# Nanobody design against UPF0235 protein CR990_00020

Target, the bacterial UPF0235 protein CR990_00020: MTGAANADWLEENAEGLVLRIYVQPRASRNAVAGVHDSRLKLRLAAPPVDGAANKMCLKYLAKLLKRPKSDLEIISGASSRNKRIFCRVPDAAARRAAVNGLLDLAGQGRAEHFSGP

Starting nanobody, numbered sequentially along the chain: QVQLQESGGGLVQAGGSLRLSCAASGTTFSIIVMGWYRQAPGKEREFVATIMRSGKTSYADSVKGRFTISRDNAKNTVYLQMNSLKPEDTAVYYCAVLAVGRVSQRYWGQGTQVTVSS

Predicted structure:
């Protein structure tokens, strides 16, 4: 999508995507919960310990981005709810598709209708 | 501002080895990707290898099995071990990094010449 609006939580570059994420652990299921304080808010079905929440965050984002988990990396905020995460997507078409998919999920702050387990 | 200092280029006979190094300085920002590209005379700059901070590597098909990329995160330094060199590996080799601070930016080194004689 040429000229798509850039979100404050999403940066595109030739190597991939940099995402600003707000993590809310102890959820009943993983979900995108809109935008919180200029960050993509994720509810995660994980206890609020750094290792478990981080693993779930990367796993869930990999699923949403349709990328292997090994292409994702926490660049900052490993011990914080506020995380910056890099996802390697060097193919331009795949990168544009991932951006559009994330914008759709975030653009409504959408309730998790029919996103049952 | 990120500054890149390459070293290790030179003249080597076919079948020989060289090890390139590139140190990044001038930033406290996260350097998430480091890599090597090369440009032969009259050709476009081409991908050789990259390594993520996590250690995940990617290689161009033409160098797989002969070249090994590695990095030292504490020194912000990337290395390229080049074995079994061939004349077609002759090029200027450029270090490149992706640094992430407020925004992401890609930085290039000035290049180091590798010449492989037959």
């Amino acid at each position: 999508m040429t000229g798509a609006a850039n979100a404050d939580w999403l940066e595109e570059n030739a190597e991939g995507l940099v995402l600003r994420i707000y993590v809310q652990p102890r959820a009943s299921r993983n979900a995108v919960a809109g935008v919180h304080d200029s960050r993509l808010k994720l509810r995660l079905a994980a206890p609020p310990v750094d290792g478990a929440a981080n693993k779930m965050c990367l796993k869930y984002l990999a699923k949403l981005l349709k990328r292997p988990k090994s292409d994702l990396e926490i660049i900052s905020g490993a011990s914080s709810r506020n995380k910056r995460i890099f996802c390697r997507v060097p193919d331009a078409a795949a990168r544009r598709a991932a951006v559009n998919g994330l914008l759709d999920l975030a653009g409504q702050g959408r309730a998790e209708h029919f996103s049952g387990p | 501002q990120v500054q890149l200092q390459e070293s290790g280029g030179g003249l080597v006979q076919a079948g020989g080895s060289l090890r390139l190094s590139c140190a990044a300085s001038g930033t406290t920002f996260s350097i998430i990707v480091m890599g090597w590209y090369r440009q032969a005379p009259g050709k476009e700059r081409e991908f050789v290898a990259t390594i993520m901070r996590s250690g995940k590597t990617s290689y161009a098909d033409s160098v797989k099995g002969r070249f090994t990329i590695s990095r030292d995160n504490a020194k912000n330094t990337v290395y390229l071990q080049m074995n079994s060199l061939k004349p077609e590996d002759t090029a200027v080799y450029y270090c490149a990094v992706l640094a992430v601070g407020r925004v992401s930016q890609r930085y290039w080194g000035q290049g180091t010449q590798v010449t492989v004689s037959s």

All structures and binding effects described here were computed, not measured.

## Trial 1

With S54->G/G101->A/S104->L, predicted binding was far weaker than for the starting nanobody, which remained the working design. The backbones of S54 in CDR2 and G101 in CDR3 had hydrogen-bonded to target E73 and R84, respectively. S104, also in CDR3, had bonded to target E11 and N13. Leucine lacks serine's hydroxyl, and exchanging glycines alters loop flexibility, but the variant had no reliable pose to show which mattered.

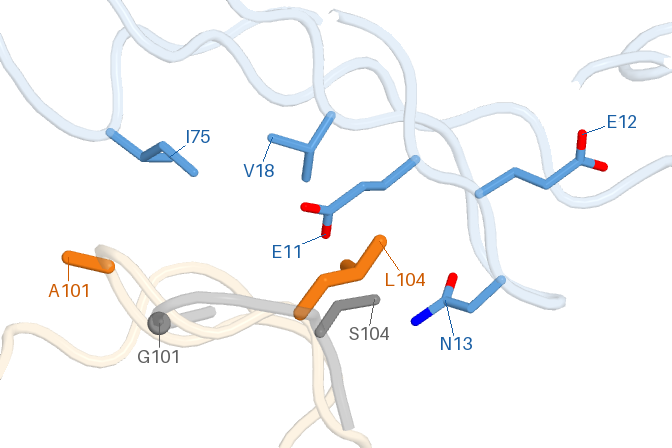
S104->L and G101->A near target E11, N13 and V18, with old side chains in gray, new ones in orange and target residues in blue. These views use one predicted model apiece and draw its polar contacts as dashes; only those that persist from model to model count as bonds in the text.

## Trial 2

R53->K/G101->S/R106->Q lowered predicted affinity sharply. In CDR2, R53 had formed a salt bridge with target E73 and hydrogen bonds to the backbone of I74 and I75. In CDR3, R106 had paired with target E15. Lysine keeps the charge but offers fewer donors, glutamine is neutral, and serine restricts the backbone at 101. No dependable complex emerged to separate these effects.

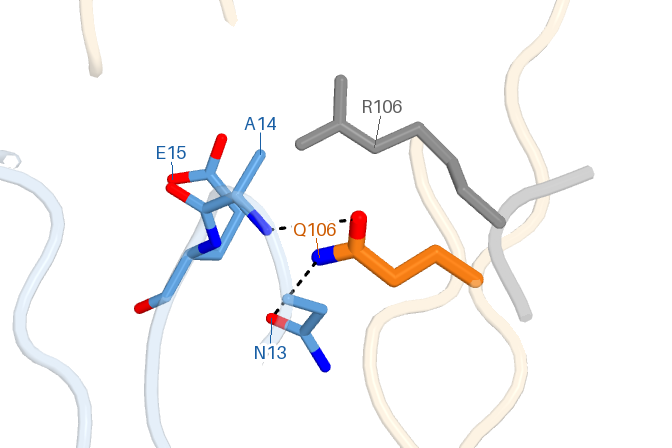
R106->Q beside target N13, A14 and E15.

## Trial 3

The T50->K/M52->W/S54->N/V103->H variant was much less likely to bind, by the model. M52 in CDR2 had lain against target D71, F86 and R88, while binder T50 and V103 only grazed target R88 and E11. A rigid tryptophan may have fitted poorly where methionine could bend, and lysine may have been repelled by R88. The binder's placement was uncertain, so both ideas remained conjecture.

- WORK ORDER:
Give the material again exactly as it is, but keep the pictures out.

- COMPLETED EXERCISE:
# Nanobody design against UPF0235 protein CR990_00020

Target, the bacterial UPF0235 protein CR990_00020: MTGAANADWLEENAEGLVLRIYVQPRASRNAVAGVHDSRLKLRLAAPPVDGAANKMCLKYLAKLLKRPKSDLEIISGASSRNKRIFCRVPDAAARRAAVNGLLDLAGQGRAEHFSGP

Starting nanobody, numbered sequentially along the chain: QVQLQESGGGLVQAGGSLRLSCAASGTTFSIIVMGWYRQAPGKEREFVATIMRSGKTSYADSVKGRFTISRDNAKNTVYLQMNSLKPEDTAVYYCAVLAVGRVSQRYWGQGTQVTVSS

Predicted structure:
């Protein structure tokens, strides 16, 4: 999508995507919960310990981005709810598709209708 | 501002080895990707290898099995071990990094010449 609006939580570059994420652990299921304080808010079905929440965050984002988990990396905020995460997507078409998919999920702050387990 | 200092280029006979190094300085920002590209005379700059901070590597098909990329995160330094060199590996080799601070930016080194004689 040429000229798509850039979100404050999403940066595109030739190597991939940099995402600003707000993590809310102890959820009943993983979900995108809109935008919180200029960050993509994720509810995660994980206890609020750094290792478990981080693993779930990367796993869930990999699923949403349709990328292997090994292409994702926490660049900052490993011990914080506020995380910056890099996802390697060097193919331009795949990168544009991932951006559009994330914008759709975030653009409504959408309730998790029919996103049952 | 990120500054890149390459070293290790030179003249080597076919079948020989060289090890390139590139140190990044001038930033406290996260350097998430480091890599090597090369440009032969009259050709476009081409991908050789990259390594993520996590250690995940990617290689161009033409160098797989002969070249090994590695990095030292504490020194912000990337290395390229080049074995079994061939004349077609002759090029200027450029270090490149992706640094992430407020925004992401890609930085290039000035290049180091590798010449492989037959």
């Amino acid at each position: 999508m040429t000229g798509a609006a850039n979100a404050d939580w999403l940066e595109e570059n030739a190597e991939g995507l940099v995402l600003r994420i707000y993590v809310q652990p102890r959820a009943s299921r993983n979900a995108v919960a809109g935008v919180h304080d200029s960050r993509l808010k994720l509810r995660l079905a994980a206890p609020p310990v750094d290792g478990a929440a981080n693993k779930m965050c990367l796993k869930y984002l990999a699923k949403l981005l349709k990328r292997p988990k090994s292409d994702l990396e926490i660049i900052s905020g490993a011990s914080s709810r506020n995380k910056r995460i890099f996802c390697r997507v060097p193919d331009a078409a795949a990168r544009r598709a991932a951006v559009n998919g994330l914008l759709d999920l975030a653009g409504q702050g959408r309730a998790e209708h029919f996103s049952g387990p | 501002q990120v500054q890149l200092q390459e070293s290790g280029g030179g003249l080597v006979q076919a079948g020989g080895s060289l090890r390139l190094s590139c140190a990044a300085s001038g930033t406290t920002f996260s350097i998430i990707v480091m890599g090597w590209y090369r440009q032969a005379p009259g050709k476009e700059r081409e991908f050789v290898a990259t390594i993520m901070r996590s250690g995940k590597t990617s290689y161009a098909d033409s160098v797989k099995g002969r070249f090994t990329i590695s990095r030292d995160n504490a020194k912000n330094t990337v290395y390229l071990q080049m074995n079994s060199l061939k004349p077609e590996d002759t090029a200027v080799y450029y270090c490149a990094v992706l640094a992430v601070g407020r925004v992401s930016q890609r930085y290039w080194g000035q290049g180091t010449q590798v010449t492989v004689s037959s």

All structures and binding effects described here were computed, not measured.

## Trial 1

With S54->G/G101->A/S104->L, predicted binding was far weaker than for the starting nanobody, which remained the working design. The backbones of S54 in CDR2 and G101 in CDR3 had hydrogen-bonded to target E73 and R84, respectively. S104, also in CDR3, had bonded to target E11 and N13. Leucine lacks serine's hydroxyl, and exchanging glycines alters loop flexibility, but the variant had no reliable pose to show which mattered.

S104->L and G101->A near target E11, N13 and V18, with old side chains in gray, new ones in orange and target residues in blue. These views use one predicted model apiece and draw its polar contacts as dashes; only those that persist from model to model count as bonds in the text.

## Trial 2

R53->K/G101->S/R106->Q lowered predicted affinity sharply. In CDR2, R53 had formed a salt bridge with target E73 and hydrogen bonds to the backbone of I74 and I75. In CDR3, R106 had paired with target E15. Lysine keeps the charge but offers fewer donors, glutamine is neutral, and serine restricts the backbone at 101. No dependable complex emerged to separate these effects.

R106->Q beside target N13, A14 and E15.

## Trial 3

The T50->K/M52->W/S54->N/V103->H variant was much less likely to bind, by the model. M52 in CDR2 had lain against target D71, F86 and R88, while binder T50 and V103 only grazed target R88 and E11. A rigid tryptophan may have fitted poorly where methionine could bend, and lysine may have been repelled by R88. The binder's placement was uncertain, so both ideas remained conjecture.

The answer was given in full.